Chrysothrix citrinella

Scientific classification
- Kingdom: Fungi
- Division: Ascomycota
- Class: Arthoniomycetes
- Order: Arthoniales
- Family: Chrysotrichaceae
- Genus: Chrysothrix
- Species: C. citrinella
- Binomial name: Chrysothrix citrinella Aptroot & M.Cáceres (2017)

= Chrysothrix citrinella =

- Authority: Aptroot & M.Cáceres (2017)

Species of lichen

Chrysothrix citrinella is a species of saxicolous (rock-dwelling) crustose lichen in the family Chrysotrichaceae. It was first described in 2017 by the lichenologists André Aptroot and Marcela Cáceres based on specimens collected from sandstone surfaces in northern Brazil.

==Taxonomy==

Chrysothrix citrinella was formally described from a collection made in October 2016 at Poço Azul ("blue well", a natural swimming hole surrounded by forested areas), Riachão, Maranhão, Brazil. The specific epithet citrinella alludes to its bright citrine-yellow colouration, a characteristic that distinguishes it from related species.

==Description==

The lichen has a crustose thallus composed of small, tightly attached , ranging from 0.05 to 0.6 mm in diameter, bright citrine yellow in colour. The surface of these microsquamules partly breaks down into soredia, which measure about 40–55 μm in diameter, giving the thallus a distinctly powdery appearance.
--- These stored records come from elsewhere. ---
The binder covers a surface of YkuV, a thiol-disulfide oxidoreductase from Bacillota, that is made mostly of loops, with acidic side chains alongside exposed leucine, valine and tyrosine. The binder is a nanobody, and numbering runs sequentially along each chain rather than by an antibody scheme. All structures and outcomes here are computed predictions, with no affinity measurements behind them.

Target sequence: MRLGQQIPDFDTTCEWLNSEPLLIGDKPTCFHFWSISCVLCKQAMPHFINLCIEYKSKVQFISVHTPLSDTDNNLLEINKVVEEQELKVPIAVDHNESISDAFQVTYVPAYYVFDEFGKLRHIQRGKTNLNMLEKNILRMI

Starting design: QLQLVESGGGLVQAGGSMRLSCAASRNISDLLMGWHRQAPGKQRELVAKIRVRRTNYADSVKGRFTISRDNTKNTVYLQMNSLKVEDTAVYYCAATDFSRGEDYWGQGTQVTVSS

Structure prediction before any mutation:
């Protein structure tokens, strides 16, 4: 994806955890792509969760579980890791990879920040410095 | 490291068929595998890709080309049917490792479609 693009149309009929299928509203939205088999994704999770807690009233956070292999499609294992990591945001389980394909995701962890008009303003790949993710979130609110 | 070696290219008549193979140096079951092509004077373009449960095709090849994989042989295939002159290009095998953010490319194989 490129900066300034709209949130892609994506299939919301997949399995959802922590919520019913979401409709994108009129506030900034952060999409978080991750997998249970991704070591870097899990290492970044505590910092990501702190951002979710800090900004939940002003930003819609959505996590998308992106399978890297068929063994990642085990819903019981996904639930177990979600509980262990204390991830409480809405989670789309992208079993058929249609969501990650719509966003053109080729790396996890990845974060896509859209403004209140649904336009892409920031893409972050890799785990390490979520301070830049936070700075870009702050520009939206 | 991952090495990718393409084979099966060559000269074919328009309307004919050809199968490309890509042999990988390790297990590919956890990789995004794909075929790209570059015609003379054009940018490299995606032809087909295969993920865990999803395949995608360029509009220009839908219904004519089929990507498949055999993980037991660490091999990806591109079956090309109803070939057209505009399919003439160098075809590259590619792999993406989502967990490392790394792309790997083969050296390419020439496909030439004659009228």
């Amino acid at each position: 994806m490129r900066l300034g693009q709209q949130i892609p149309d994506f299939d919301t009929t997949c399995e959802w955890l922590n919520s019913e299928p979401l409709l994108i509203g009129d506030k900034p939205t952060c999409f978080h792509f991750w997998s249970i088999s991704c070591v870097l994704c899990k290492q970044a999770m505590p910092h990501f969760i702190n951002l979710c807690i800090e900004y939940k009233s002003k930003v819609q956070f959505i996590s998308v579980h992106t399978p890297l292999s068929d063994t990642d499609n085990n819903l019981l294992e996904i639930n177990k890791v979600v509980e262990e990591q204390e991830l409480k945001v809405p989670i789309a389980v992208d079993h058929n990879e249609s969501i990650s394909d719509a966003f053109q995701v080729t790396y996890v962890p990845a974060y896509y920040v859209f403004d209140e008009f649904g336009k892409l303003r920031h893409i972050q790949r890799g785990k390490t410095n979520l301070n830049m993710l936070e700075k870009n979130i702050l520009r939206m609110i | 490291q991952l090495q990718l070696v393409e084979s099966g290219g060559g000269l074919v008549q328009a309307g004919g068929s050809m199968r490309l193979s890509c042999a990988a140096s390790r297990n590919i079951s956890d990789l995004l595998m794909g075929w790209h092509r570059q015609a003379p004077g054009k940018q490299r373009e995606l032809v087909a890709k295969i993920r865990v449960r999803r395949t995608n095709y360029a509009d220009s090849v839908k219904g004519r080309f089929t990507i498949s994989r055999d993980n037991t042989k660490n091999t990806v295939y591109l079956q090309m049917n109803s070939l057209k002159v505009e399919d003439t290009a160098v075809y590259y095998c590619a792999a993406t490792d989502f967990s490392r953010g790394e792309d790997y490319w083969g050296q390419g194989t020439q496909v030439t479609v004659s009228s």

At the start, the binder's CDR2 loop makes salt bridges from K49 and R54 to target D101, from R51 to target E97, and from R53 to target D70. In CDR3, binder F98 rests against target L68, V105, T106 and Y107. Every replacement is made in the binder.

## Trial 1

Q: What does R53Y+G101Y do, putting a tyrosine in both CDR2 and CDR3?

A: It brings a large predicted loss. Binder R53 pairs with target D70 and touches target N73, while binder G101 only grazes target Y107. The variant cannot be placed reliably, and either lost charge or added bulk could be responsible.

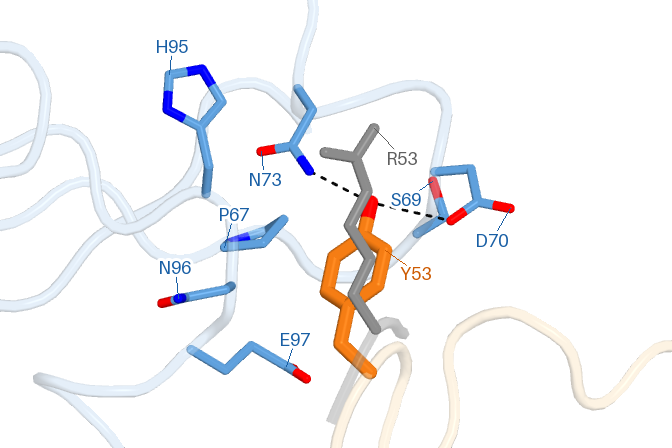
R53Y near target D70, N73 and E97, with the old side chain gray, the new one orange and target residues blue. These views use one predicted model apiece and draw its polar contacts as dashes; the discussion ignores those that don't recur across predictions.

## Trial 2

Chemically, C. citrinella contains the compound calycin, identifiable by specific chemical spot tests that produce an orange reaction with potassium hydroxide solution (K+ orange) and para-phenylenediamine (P+ orange). It also has a characteristic dark orange fluorescence under ultraviolet light.

===Similar species===

This species is closely related to Chrysothrix granulosa, Chrysothrix placodioides, and Chrysothrix candelaris, all of which share similar chemistry. However, C. citrinella is distinct due to its microsquamulose thallus that breaks down into regular soredia. Unlike C. granulosa, it is relatively thin and does not easily detach intact from its substrate. It also differs from C. placodioides, which lacks soredia, and from C. candelaris, which lacks a microsquamulose structure.

==Habitat and distribution==

At the time of its original publication, Chrysothrix citrinella was only known from its type locality in Maranhão, Brazil, where it grows on sandstone in Cerrado vegetation. It appears to prefer this specific substrate and is locally abundant at this location.